------ Data records ------

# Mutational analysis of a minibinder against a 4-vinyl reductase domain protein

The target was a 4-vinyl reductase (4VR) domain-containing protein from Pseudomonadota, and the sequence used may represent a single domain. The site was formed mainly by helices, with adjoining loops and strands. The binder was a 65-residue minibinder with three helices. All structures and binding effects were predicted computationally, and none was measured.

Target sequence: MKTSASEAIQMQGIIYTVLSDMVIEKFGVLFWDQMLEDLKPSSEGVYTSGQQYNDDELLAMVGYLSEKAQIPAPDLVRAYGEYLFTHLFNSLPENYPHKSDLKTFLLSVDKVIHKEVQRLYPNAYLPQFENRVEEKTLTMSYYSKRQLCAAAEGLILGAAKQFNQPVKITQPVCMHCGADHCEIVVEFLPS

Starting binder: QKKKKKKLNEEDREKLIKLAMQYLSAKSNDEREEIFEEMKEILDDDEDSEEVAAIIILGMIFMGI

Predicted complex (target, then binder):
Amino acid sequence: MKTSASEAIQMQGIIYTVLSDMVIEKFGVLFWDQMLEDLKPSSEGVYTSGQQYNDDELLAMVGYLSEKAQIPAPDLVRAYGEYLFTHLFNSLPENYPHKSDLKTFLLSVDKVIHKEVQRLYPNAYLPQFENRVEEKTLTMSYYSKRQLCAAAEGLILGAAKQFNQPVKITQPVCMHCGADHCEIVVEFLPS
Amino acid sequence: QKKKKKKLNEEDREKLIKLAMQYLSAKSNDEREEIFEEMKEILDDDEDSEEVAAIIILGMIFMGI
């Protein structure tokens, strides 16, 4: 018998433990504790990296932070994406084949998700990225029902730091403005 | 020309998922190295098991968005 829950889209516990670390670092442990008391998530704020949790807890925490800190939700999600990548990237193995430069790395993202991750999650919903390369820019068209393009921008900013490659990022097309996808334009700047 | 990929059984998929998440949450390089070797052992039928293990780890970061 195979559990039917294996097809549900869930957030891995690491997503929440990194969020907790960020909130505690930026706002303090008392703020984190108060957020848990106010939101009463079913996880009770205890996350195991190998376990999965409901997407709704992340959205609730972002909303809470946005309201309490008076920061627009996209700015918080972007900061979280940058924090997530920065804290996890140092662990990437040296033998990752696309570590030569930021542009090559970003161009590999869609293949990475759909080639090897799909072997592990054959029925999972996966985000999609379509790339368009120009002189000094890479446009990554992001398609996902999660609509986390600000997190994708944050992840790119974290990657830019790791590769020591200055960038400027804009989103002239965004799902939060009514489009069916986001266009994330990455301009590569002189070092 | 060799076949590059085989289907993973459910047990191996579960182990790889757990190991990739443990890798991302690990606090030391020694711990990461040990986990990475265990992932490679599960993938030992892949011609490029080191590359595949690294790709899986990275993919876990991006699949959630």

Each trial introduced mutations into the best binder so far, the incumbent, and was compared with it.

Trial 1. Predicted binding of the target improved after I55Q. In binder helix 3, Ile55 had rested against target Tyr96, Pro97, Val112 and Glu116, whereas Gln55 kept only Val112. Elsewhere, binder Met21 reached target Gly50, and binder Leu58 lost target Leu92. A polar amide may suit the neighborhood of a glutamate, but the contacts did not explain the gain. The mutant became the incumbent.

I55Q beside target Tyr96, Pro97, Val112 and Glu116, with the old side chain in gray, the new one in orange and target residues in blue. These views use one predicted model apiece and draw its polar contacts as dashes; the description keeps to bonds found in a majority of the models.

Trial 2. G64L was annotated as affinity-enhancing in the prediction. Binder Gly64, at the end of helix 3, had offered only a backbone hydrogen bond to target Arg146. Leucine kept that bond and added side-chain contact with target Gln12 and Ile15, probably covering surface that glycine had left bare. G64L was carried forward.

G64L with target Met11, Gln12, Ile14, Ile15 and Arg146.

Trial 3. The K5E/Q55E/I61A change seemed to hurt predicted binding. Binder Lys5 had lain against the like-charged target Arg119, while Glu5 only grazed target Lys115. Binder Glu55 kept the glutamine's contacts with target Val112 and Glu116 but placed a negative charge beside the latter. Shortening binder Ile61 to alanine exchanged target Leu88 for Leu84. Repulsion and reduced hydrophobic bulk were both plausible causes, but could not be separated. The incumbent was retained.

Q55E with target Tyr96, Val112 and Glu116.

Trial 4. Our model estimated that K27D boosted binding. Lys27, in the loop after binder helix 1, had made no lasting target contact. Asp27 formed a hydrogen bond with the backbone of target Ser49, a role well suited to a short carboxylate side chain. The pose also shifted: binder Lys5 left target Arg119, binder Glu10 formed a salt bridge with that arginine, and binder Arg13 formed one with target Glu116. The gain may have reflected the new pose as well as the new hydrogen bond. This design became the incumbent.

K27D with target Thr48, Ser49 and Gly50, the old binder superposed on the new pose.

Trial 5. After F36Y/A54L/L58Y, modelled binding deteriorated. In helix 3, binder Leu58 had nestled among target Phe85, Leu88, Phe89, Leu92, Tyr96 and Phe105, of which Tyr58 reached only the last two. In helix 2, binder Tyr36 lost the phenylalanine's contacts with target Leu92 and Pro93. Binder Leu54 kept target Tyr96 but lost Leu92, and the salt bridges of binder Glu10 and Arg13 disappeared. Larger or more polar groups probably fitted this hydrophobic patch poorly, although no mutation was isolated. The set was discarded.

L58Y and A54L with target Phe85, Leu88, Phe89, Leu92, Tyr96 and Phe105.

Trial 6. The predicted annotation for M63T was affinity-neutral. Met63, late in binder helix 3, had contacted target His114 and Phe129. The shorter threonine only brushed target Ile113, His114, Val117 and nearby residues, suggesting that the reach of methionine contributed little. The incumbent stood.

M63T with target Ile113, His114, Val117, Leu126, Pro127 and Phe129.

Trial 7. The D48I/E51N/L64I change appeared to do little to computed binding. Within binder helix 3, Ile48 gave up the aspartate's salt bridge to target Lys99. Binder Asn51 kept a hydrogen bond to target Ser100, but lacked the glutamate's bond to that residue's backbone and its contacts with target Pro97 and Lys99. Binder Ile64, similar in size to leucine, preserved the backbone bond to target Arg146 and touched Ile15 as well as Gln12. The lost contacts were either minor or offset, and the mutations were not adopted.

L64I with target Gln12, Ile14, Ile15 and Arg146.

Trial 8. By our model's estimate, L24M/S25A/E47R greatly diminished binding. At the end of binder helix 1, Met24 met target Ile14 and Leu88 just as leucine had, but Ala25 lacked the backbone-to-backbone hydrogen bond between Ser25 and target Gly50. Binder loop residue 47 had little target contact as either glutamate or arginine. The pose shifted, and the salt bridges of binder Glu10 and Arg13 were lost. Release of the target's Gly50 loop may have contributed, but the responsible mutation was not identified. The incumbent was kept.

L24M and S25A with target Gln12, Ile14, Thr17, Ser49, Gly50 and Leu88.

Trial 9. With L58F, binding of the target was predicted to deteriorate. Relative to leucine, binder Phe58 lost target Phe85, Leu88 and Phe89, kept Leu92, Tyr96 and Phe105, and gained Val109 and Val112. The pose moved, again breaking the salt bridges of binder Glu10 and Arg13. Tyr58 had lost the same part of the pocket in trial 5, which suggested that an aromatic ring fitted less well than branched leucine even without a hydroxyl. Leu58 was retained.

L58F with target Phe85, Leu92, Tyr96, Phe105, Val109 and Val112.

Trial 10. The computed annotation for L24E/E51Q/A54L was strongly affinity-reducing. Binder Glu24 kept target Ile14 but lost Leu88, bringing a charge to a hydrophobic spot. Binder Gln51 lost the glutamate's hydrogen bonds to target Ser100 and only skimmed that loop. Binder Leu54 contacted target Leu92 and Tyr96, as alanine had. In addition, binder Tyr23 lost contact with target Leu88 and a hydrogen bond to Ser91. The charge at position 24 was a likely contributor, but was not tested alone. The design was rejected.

------

> Problem: Going through the material above, how many lines contain the word "Amino"? Write only the number.

> Your response: 2